Step-by-step explanation:
The student's question revolves around electromagnetic induction and Faraday's law of induction, which relates to the induced electromotive force (emf) in a rotating coil within a magnetic field. The magnetic flux through a coil is given by Φ = BAcos(θ), where B is the magnetic field strength, A is the area of the coil, and θ is the angle between the magnetic field and the normal to the surface of the coil. The emf induced in a coil is related to the rate of change of this magnetic flux over time, according to Faraday's law.

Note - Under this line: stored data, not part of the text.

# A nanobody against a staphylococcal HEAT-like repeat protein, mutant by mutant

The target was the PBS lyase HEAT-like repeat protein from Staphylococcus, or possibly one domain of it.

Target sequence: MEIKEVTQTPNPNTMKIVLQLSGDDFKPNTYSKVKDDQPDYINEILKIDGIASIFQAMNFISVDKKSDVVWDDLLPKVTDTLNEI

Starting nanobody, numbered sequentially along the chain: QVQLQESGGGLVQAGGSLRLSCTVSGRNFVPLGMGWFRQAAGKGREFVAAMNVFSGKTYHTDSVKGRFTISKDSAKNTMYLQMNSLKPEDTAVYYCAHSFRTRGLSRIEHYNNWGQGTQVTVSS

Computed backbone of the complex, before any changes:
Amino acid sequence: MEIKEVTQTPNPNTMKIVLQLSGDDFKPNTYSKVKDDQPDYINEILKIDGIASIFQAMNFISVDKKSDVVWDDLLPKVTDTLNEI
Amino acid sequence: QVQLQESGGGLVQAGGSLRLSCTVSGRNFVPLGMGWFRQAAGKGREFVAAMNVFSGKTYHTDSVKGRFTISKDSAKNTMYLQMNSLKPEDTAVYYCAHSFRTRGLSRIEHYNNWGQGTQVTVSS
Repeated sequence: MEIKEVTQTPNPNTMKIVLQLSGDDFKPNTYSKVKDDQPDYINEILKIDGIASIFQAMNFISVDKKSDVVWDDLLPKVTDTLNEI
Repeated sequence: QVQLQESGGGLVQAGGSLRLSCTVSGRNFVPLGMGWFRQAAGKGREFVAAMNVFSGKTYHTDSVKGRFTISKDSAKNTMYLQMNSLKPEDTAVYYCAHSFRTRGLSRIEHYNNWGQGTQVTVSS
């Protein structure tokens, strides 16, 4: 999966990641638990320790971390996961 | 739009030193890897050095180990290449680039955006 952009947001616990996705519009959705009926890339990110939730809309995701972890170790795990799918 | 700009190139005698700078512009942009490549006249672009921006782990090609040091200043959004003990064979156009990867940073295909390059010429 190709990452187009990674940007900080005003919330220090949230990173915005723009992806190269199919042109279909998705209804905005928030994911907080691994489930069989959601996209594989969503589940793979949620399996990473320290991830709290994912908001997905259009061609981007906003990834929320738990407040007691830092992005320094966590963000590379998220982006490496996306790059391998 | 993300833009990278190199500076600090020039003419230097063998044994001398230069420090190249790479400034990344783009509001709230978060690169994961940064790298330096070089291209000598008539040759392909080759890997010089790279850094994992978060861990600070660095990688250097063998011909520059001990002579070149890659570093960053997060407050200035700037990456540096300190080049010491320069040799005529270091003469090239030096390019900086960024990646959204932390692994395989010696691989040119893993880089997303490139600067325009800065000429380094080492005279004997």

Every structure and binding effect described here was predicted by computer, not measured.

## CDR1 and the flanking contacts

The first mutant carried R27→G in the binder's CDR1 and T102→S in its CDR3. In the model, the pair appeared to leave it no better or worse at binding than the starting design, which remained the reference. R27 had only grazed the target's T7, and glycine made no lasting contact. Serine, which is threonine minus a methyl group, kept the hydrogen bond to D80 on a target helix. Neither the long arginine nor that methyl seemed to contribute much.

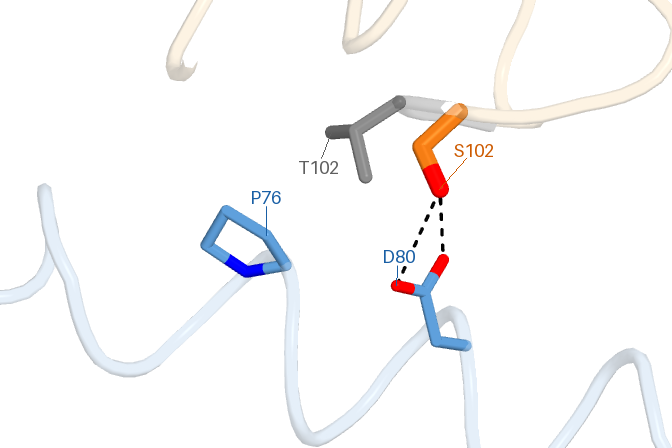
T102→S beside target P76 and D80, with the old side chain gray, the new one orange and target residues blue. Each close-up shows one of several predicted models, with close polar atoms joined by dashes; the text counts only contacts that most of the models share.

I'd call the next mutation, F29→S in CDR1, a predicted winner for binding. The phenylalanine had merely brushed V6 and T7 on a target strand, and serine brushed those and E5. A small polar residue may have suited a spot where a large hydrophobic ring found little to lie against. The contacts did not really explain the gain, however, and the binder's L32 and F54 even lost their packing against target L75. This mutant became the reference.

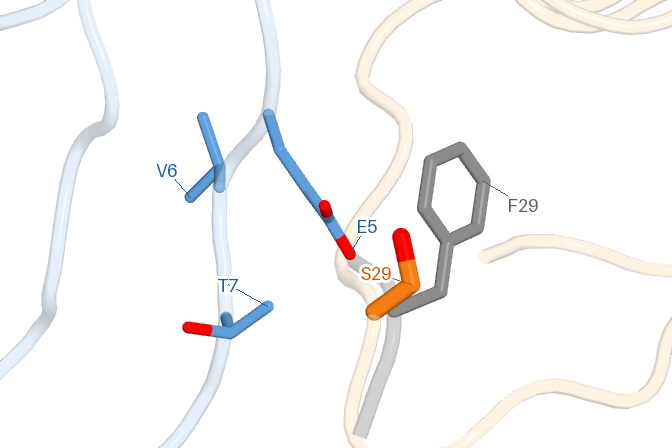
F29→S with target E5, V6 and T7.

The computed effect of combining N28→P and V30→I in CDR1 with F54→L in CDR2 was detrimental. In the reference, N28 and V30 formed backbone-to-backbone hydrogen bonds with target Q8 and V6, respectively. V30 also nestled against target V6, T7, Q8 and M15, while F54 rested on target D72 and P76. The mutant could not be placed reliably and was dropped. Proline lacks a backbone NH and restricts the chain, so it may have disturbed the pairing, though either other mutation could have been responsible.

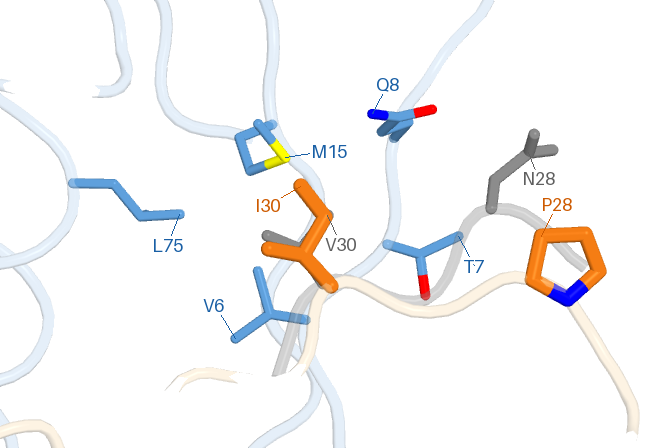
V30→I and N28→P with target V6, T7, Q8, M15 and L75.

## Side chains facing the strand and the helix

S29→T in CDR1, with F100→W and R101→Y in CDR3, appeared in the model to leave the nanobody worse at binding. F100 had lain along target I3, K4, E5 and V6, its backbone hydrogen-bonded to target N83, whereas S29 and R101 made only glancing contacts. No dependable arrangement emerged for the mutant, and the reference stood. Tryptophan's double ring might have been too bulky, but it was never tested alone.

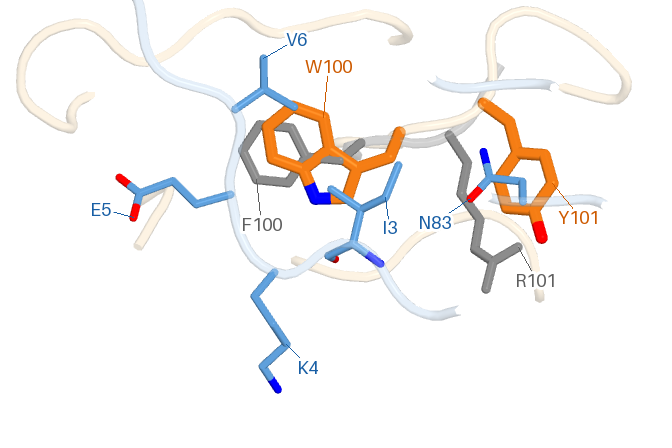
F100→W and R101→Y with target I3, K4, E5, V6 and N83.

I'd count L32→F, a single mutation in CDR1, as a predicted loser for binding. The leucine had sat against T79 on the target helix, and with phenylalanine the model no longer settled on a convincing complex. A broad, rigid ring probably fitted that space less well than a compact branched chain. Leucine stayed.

For part (a), using Faraday's law of induction, the maximum induced voltage (ε) in the coil is given by the equation ε = NABω, where N is the number of turns, A is the area of the coil, B is the magnetic field strength, and ω is the angular velocity in radians per second. To find ω, we convert the rotation rate from rev/s to rad/s by multiplying by 2π. The coil's rotation rate of 60 rev/s is equivalent to 60 x 2π rad/s. Therefore, the maximum induced voltage is ε = (1000 turns)(0.10 m²)(0.20 T)(60 x 2π rad/s) = 1200π V.
For part (b), the maximum induced voltage occurs when the rate of change of the magnetic flux is the greatest; this happens when the coil's plane is perpendicular to the magnetic field (orientation is 90° to the field).